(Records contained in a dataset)
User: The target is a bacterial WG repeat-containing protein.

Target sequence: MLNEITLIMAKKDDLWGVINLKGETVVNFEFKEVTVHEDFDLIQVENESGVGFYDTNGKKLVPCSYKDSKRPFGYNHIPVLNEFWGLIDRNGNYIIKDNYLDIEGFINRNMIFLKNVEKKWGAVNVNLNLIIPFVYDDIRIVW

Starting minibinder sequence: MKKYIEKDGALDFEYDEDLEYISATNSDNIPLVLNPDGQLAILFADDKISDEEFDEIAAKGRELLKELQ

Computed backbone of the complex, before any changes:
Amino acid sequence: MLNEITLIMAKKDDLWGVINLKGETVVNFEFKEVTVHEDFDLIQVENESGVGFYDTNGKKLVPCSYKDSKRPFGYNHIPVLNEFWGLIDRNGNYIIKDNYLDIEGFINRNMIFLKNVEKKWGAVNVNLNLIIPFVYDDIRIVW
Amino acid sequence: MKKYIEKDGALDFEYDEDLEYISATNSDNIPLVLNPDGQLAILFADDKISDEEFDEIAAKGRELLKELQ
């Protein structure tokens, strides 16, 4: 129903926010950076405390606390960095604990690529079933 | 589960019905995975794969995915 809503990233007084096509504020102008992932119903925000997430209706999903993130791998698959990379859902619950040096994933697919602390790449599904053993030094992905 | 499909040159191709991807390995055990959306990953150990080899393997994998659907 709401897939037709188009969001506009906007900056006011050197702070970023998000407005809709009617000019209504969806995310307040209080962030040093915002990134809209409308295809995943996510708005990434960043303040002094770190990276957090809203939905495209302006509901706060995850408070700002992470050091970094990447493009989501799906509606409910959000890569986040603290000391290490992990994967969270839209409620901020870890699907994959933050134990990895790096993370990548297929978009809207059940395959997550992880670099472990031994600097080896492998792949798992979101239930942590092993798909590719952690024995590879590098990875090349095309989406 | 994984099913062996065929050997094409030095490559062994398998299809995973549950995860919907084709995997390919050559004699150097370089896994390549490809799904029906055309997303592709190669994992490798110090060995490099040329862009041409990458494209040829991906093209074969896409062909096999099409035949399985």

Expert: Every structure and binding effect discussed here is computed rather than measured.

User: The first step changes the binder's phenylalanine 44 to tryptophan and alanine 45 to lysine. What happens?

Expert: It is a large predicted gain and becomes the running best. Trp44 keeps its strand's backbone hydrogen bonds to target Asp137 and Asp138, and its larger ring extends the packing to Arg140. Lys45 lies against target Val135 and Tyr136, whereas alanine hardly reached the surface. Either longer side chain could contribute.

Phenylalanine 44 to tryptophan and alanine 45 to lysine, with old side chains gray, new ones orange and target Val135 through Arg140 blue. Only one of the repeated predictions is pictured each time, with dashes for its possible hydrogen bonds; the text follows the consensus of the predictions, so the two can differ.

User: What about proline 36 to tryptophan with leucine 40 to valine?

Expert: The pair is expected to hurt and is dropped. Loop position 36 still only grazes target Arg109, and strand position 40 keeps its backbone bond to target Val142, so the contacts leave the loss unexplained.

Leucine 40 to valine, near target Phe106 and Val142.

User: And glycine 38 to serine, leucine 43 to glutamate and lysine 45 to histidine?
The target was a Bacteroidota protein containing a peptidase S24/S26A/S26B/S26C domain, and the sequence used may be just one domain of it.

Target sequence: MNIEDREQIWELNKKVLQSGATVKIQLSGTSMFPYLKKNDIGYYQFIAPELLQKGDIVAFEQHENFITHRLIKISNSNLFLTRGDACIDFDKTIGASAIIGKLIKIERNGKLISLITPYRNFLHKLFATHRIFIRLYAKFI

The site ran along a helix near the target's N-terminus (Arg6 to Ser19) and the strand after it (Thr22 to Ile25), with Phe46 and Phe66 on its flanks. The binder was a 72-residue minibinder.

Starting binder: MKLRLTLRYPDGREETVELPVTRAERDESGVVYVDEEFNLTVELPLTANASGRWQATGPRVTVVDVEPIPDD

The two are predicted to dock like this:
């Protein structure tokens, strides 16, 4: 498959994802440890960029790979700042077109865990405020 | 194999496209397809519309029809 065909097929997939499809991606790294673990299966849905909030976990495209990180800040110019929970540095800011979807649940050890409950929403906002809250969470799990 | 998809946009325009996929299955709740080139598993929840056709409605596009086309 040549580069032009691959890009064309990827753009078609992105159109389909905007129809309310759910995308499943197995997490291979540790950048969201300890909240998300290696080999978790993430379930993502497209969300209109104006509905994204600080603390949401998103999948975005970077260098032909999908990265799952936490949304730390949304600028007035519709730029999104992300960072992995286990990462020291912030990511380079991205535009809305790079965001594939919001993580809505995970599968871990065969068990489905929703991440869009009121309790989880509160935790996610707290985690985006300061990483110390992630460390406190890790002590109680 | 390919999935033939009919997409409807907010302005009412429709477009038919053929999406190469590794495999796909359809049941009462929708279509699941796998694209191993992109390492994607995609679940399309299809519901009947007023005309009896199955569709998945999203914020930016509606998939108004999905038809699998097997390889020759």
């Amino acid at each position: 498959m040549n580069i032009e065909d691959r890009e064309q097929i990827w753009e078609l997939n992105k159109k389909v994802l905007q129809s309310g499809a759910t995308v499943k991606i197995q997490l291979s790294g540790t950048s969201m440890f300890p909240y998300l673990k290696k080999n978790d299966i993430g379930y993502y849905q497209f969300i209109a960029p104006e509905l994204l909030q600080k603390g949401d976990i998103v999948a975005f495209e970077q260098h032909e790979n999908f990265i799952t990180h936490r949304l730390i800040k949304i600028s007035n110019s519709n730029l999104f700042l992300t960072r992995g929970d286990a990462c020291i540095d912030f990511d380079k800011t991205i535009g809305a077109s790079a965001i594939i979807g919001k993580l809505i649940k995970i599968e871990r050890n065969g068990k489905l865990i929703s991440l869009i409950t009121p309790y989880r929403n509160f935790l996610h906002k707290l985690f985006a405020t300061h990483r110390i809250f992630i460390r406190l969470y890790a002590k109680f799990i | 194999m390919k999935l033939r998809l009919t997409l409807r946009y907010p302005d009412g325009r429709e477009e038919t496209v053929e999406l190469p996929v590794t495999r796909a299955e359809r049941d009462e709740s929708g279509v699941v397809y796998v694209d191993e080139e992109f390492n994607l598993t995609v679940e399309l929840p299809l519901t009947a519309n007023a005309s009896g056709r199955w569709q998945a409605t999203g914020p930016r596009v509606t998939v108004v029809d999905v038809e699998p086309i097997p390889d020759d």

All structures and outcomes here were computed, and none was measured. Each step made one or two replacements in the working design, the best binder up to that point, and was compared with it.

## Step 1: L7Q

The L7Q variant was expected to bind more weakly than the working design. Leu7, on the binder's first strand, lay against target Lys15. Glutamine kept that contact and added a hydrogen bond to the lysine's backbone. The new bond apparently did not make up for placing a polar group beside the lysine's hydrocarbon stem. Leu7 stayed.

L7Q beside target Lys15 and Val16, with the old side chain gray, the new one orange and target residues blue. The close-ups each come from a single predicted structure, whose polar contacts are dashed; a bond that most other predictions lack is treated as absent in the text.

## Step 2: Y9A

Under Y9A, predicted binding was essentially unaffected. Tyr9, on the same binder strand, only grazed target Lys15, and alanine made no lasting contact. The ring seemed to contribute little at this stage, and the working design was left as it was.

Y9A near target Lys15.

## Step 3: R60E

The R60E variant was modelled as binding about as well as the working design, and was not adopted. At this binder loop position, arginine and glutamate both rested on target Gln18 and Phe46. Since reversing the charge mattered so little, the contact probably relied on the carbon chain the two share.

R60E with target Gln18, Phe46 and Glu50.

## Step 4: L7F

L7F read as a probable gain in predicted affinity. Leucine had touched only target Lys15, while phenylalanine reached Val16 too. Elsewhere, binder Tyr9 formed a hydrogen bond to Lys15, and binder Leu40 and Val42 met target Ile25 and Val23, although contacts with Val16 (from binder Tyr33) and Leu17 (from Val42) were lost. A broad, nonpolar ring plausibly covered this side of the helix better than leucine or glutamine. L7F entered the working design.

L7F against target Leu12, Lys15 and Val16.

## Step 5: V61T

▸ To do
Look through the entries above, find each line containing "blue", and copy it.

▸ Reply to the task
Phenylalanine 44 to tryptophan and alanine 45 to lysine, with old side chains gray, new ones orange and target Val135 through Arg140 blue. Only one of the repeated predictions is pictured each time, with dashes for its possible hydrogen bonds; the text follows the consensus of the predictions, so the two can differ.
L7Q beside target Lys15 and Val16, with the old side chain gray, the new one orange and target residues blue. The close-ups each come from a single predicted structure, whose polar contacts are dashed; a bond that most other predictions lack is treated as absent in the text.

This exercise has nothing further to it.